Roula vous dévoile Mashiah

Publié par GOLDA Communication sur mercredi 5 avril 2017

Mon père, ce héros..euh, ce Mashiah

Myriam Edery

MYRIAM EDERY

Les billets d’humeur sont fournis par des chroniqueurs indépendants. Les opinions, les faits et tout le contenu des médias qui y sont présentés représentent uniquement les auteurs, et à ce titre n’engagent qu’eux-mêmes.

A peine atterrie sur la planète Facebook ce matin, voici que des turbulences secouent mon I phone et que des bips et des ta ta taa se mettent à retentir autour de moi depuis mon ordinateur. [Un peu comme quand je suis dans un vol Paris /Tel Aviv entourée d’Olim français dernière génération n’attendant même pas la fin de « Hevenou Shalom Aleikhem » et « Broukhim Ha Ba’im Habayata* » fredonnés par la voix sirupeuse, souriante et patriotique de la chanteuse virtuelle d’El Al pour se jeter les premiers sur le tarmac de l’Aéroport Ben Gurion et valider la devise : « Israël Shelanou-Am Israël Haï-Israël vaincra »].

« Tu vas adorer !! » lis-je, après balayage vers la droite de mon téléphone intelligent.

Quand le pote qui m’envoie des messages privés Facebook en annonçant la couleur de sa pépite par un : « Tu vas adorer !! » avec deux points d’exclamation, je sais que c’est du lourd. J’arrête alors toute affaire cessante et me mets en mode « adoration ».

Mais alors là, les amis, je pense que mon pote aurait dû accompagner son impératif par treize points d’exclamation.

Treize comme les treize apôtres du Christ lors de la dernière Cène.
Treize comme la moitié de vingt-six, le nombre sacré de D-ieu pour nous les Juifs.
Treize comme le Vendredi treize et ses lotos aux sommes faramineuses.

***

Je lis l’édito du dernier magazine Roula magazine que vient de m’envoyer mon pote et je n’en crois pas mes yeux.

Je regarde, consciencieusement la vidéo qui va avec l’édito et je n’en crois pas mes oreilles.

Le Messie, le Mashiah tant attendu, tant imploré serait enfin là ??!!

Et moi qui ne suis même pas épilée !

Oh… Je vois déjà la Tzadeket Léa me proposer une séance d’épilation gratuite (et intégrale) au nouveau Spa qui vient d’ouvrir entre Ashdod Guimel et Ashdod Daleth et dont elle fait la promotion dans son dernier magazine juste pour que je ferme ma grande gueule de Rouzpanit* (avec un R au début car on ne sait jamais si c’est Khe, H’ ou R donc autant la jouer soft et roulant) !
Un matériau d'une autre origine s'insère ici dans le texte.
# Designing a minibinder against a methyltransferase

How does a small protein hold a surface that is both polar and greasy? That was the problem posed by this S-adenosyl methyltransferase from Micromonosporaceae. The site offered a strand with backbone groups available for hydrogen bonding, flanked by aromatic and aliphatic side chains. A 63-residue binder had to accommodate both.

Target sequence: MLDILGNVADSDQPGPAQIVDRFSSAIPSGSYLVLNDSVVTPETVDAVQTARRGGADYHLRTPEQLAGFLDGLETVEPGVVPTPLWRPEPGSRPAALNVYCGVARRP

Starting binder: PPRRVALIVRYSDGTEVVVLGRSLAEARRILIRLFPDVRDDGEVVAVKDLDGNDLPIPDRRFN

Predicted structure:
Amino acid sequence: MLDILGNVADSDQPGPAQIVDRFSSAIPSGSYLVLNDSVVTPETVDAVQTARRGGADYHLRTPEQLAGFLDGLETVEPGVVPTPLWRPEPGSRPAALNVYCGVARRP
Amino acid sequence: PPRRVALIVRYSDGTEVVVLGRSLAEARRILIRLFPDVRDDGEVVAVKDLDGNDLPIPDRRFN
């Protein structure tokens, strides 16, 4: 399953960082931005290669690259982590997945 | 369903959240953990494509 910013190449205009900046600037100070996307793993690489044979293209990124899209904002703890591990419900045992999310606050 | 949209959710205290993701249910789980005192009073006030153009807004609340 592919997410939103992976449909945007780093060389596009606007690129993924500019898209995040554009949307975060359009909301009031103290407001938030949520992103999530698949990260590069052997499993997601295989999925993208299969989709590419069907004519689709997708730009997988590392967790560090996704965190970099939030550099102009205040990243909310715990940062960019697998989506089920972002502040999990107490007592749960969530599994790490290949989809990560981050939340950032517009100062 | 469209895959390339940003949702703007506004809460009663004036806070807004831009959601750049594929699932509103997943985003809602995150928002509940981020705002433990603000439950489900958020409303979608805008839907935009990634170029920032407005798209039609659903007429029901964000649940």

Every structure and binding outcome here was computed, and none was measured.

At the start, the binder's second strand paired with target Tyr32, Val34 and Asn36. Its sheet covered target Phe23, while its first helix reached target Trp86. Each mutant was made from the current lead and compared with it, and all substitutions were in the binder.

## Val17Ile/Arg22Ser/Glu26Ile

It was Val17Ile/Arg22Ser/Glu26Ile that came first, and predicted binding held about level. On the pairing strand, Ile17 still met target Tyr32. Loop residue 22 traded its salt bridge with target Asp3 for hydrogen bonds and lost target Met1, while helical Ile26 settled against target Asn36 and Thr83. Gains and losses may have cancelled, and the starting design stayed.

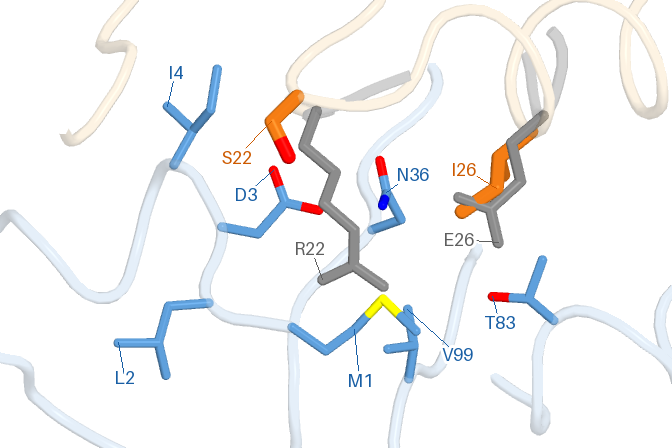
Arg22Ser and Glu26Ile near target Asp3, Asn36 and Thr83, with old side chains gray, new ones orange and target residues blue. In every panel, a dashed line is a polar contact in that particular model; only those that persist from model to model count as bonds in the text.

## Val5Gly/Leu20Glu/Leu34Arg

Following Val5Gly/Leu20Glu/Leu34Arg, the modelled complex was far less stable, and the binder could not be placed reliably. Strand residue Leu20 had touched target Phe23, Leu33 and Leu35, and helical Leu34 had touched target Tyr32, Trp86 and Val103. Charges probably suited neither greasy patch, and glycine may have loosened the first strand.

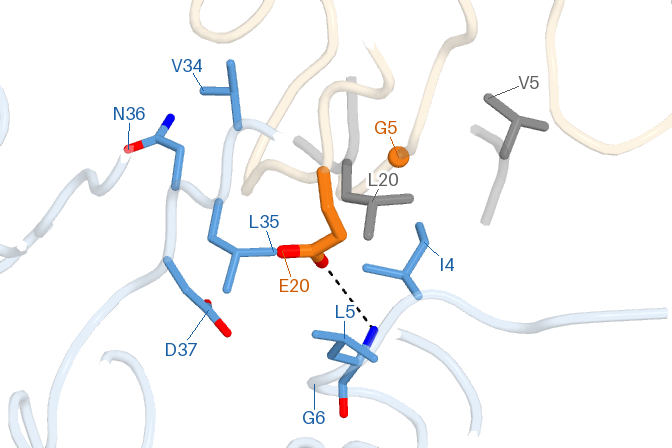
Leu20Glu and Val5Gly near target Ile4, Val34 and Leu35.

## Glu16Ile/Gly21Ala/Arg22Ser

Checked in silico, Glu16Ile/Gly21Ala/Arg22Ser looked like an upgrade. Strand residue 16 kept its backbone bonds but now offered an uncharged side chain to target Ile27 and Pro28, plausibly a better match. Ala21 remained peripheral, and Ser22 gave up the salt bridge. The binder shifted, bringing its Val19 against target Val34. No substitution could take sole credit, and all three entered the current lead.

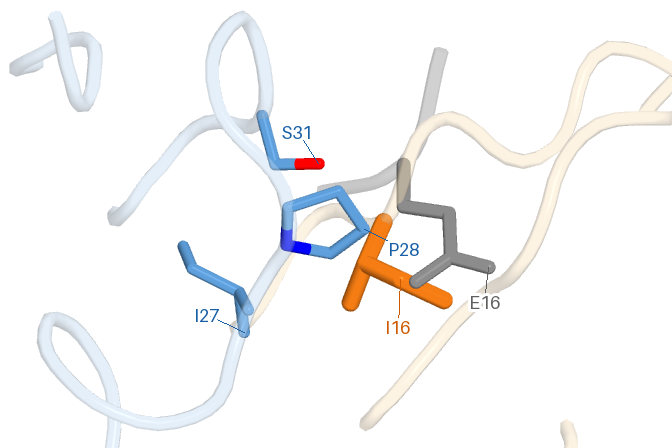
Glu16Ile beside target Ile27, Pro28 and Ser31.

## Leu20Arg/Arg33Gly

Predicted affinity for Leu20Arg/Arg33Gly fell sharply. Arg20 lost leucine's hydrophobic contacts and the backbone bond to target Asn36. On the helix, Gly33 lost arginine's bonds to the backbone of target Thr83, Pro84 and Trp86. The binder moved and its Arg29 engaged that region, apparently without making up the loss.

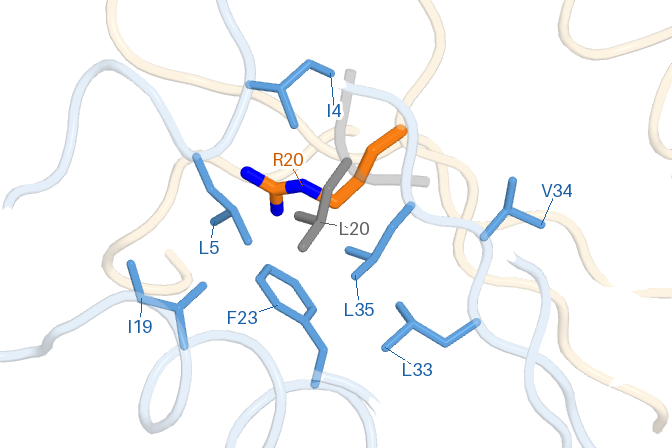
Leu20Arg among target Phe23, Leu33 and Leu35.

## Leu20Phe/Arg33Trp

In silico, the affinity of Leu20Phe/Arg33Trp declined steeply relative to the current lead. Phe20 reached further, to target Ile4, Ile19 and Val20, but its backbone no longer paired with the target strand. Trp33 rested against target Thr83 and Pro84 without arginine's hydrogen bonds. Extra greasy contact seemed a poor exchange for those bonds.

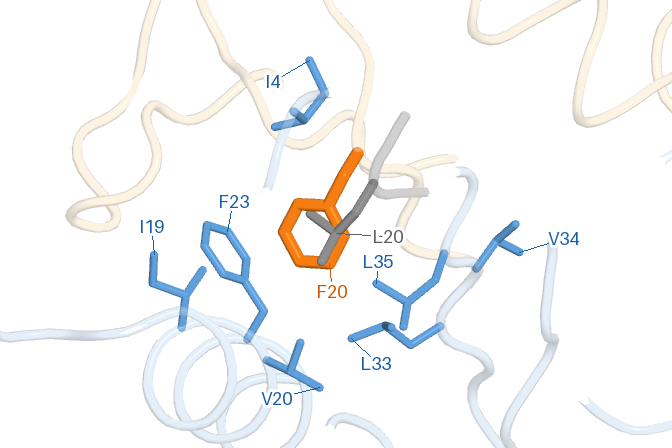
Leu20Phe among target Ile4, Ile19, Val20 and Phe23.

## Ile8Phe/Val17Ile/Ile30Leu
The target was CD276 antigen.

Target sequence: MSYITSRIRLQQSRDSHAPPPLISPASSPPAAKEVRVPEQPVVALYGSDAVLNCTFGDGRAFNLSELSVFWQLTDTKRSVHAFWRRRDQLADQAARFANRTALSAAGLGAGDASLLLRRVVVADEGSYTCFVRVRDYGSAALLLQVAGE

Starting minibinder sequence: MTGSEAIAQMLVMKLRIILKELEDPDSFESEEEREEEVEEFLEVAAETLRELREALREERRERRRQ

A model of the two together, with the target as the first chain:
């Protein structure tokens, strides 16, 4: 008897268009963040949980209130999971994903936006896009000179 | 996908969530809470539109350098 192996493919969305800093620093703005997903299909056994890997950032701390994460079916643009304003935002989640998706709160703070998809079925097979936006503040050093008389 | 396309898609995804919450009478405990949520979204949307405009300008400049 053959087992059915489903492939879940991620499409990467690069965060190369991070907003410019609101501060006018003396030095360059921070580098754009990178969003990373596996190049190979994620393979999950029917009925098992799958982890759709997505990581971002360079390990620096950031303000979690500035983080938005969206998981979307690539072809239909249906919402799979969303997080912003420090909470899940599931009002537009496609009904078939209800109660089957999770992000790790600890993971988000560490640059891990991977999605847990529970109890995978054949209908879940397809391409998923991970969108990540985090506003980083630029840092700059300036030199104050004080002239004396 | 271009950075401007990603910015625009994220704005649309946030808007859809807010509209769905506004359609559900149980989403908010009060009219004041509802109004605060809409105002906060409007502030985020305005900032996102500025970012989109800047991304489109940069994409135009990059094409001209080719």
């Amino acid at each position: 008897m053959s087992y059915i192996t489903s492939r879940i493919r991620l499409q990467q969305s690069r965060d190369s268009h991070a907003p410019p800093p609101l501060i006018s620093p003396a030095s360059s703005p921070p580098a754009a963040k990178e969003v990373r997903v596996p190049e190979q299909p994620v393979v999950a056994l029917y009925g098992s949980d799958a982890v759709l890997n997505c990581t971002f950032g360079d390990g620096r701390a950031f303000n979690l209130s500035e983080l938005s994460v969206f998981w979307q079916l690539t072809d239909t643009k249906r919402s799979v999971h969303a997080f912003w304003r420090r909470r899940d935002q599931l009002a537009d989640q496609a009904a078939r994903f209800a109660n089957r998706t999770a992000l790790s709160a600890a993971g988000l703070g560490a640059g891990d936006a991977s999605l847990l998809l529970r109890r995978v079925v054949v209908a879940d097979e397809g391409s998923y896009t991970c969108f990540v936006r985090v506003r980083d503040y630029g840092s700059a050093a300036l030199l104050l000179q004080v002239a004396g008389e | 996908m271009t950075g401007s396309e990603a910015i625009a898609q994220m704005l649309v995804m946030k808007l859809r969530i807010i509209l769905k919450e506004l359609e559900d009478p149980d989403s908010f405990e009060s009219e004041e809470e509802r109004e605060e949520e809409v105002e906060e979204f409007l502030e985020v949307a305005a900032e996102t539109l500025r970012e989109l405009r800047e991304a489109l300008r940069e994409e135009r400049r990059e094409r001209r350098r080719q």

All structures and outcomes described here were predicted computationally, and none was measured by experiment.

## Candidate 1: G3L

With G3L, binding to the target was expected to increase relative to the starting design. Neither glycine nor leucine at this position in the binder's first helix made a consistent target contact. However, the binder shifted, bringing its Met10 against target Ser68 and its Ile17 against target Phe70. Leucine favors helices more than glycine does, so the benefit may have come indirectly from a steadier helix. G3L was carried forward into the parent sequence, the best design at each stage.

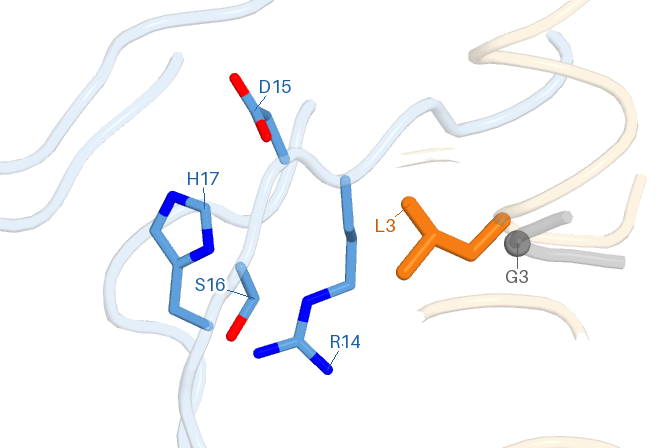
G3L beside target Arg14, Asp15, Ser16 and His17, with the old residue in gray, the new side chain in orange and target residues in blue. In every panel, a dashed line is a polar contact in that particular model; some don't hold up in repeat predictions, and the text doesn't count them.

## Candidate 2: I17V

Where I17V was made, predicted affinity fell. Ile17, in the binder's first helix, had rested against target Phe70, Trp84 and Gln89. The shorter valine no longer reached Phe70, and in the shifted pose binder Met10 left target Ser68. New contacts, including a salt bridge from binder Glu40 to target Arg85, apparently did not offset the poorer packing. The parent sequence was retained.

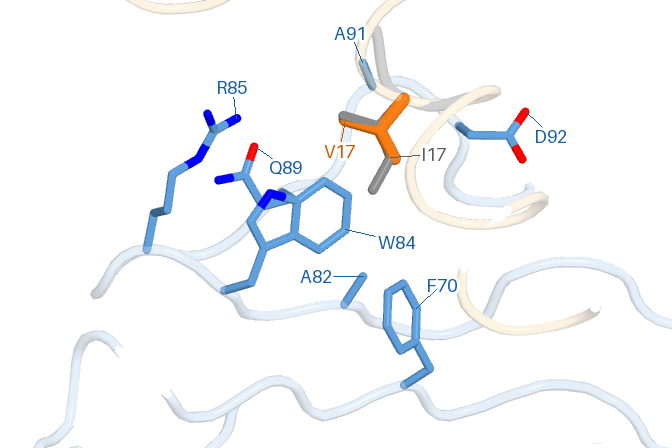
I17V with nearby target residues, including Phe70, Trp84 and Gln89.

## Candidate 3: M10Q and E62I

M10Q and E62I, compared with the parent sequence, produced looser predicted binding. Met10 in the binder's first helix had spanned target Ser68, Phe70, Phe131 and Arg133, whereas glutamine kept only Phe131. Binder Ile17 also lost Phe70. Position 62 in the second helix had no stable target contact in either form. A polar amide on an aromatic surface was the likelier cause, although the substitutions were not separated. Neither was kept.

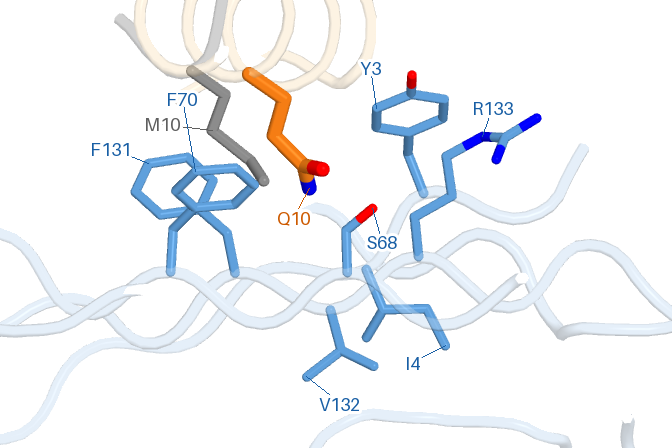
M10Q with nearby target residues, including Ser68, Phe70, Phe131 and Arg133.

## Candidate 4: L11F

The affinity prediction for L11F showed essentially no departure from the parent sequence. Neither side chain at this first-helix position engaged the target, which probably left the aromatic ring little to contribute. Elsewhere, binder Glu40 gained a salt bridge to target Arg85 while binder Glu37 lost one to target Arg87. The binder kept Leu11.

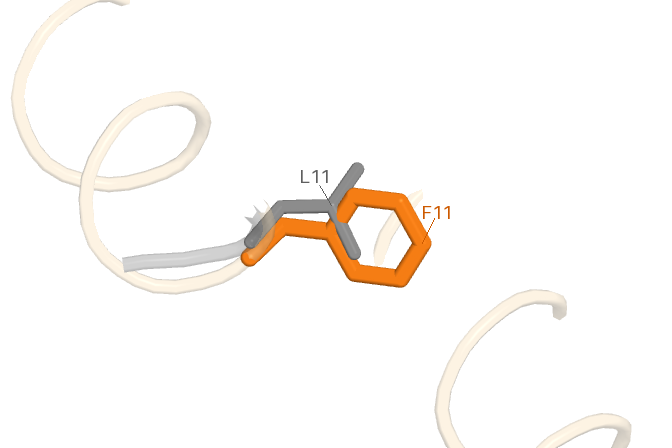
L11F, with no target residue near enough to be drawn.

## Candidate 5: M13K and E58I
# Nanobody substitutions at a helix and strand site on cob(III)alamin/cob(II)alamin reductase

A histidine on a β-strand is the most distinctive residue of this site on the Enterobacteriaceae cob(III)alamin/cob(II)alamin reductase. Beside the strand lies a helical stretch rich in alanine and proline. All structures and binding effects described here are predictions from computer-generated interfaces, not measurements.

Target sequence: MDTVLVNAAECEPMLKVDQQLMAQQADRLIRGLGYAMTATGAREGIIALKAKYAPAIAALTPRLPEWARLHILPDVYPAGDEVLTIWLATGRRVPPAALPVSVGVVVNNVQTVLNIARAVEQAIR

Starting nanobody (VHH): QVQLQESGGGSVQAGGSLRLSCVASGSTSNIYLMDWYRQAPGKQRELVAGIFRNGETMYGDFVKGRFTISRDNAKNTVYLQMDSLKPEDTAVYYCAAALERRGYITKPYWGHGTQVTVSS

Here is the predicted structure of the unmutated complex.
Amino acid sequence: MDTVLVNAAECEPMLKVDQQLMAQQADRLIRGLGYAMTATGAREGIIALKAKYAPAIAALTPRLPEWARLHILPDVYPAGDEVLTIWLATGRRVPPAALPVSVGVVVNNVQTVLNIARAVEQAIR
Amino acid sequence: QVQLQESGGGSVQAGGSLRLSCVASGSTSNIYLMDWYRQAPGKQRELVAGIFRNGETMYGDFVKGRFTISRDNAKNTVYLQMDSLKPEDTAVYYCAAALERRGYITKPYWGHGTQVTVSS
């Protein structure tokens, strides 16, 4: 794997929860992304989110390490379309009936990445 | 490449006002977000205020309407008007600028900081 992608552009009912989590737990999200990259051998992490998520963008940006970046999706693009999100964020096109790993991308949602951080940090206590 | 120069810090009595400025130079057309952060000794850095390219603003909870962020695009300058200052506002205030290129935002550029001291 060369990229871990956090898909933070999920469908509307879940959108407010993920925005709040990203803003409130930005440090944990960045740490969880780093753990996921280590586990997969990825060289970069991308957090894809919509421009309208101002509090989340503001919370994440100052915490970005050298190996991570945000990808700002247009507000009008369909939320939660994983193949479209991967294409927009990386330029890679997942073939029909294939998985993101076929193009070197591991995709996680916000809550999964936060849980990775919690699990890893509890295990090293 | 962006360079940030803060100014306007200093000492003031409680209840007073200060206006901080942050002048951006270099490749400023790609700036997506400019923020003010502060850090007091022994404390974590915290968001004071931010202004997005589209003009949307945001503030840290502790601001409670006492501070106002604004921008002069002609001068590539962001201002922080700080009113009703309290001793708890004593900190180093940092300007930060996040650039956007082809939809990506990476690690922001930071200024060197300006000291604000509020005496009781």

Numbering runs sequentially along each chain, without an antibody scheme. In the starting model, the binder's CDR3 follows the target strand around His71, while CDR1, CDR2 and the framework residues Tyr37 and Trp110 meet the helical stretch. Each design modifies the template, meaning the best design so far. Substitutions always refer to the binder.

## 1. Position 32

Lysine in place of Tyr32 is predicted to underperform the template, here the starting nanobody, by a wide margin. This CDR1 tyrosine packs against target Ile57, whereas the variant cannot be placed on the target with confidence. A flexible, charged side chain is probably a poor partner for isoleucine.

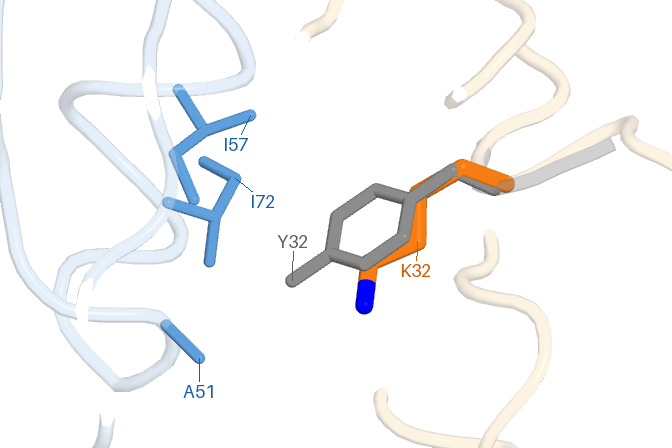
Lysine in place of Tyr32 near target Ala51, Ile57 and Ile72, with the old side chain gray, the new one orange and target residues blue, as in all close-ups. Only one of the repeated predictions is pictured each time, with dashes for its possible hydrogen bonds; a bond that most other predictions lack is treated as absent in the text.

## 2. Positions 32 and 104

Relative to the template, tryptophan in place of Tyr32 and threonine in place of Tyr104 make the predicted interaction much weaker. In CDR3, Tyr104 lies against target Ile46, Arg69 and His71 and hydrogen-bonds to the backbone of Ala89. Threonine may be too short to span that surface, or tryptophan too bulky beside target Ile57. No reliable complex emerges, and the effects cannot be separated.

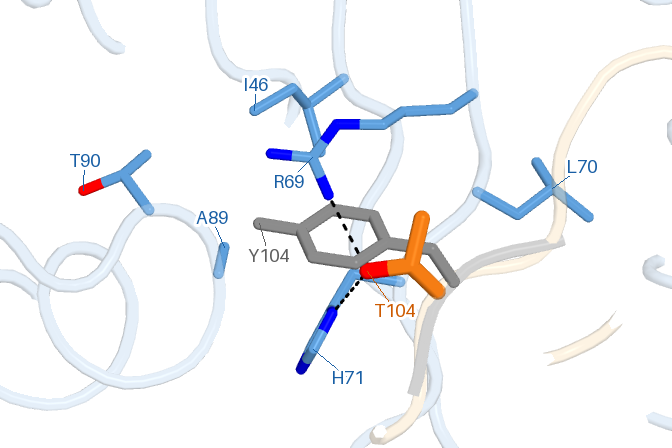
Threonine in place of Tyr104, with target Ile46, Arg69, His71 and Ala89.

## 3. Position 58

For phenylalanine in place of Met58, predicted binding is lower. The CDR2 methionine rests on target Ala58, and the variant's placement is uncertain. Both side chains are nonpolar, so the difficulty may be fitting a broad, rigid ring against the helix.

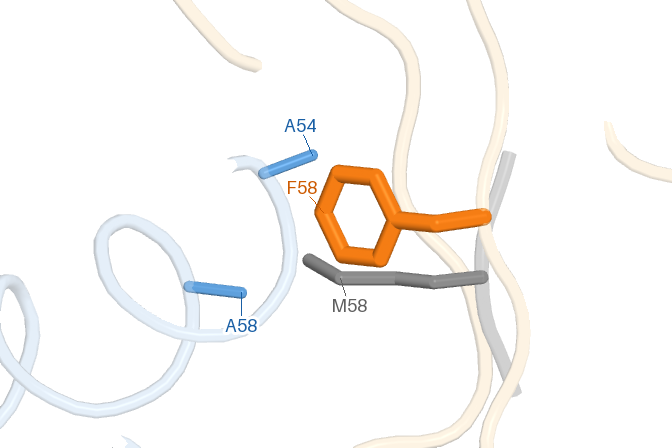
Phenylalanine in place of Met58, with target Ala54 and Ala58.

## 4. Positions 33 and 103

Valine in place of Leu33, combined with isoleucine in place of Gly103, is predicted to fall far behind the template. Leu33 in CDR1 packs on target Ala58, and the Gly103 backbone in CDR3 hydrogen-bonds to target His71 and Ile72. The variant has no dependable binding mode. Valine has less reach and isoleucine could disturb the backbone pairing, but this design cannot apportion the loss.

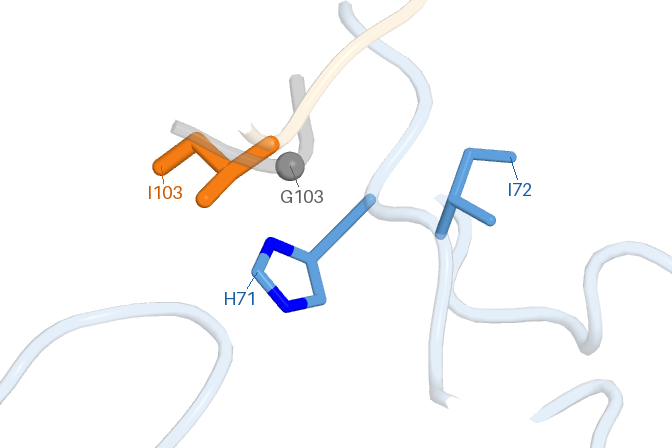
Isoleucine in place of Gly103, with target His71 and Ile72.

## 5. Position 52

C’est qu’elle doute de rien, elle.

Pas comme nous autres, devenus Israéliens depuis notre humble statut de Juifs français arrivés en Israël discrètement, il y a 30 ans, 20 ans, 10 ans, 5 ans et ayant essayé de nous fondre dans la masse des figues de barbarie (les Sabras) en montant notre petit business, en travaillant avec les Israéliens, en faisant l’armée, en ne parlant, ne lisant et n’écrivant que l’hébreu, en se tapant les concerts d’Arik Einstein assis sur des tabourets en bois à Tel Aviv Haktana, en bouffant des Mala’ouah* au restaurant Narguila- qui- n’existe- plus, en labourant des champs entiers de coton ou en ramassant les milliers de poules du loul d’un Kibboutz au petit matin, avec comme seule récompense : une daïssa à 08h00 du matin au Hadar Okhel du Kibboutz.

Non.

Elle, elle a décidé qu’elle s’épargnerait toute cette galère et que son père, fraîchement sorti de nowhere était ni plus ni moins que le Messie.

Certains psychanalystes auraient éventuellement parlé d’une problématique œdipienne flagrante, auraient émis l’hypothèse qu’elle ait fait l’impasse sur les remises en question en tous genres, sur les cours de Toldot Israël* à l’Université de Tel Aviv de Givat Ram ou de Har Hatzofim à Jérusalem…? Cependant, ces derniers seraient restés rassurants j’en suis certaine, sur le fait qu’on peut aimer très très fort son papa, même si cela ne fait peut-être pas de lui Dieu sur Terre. 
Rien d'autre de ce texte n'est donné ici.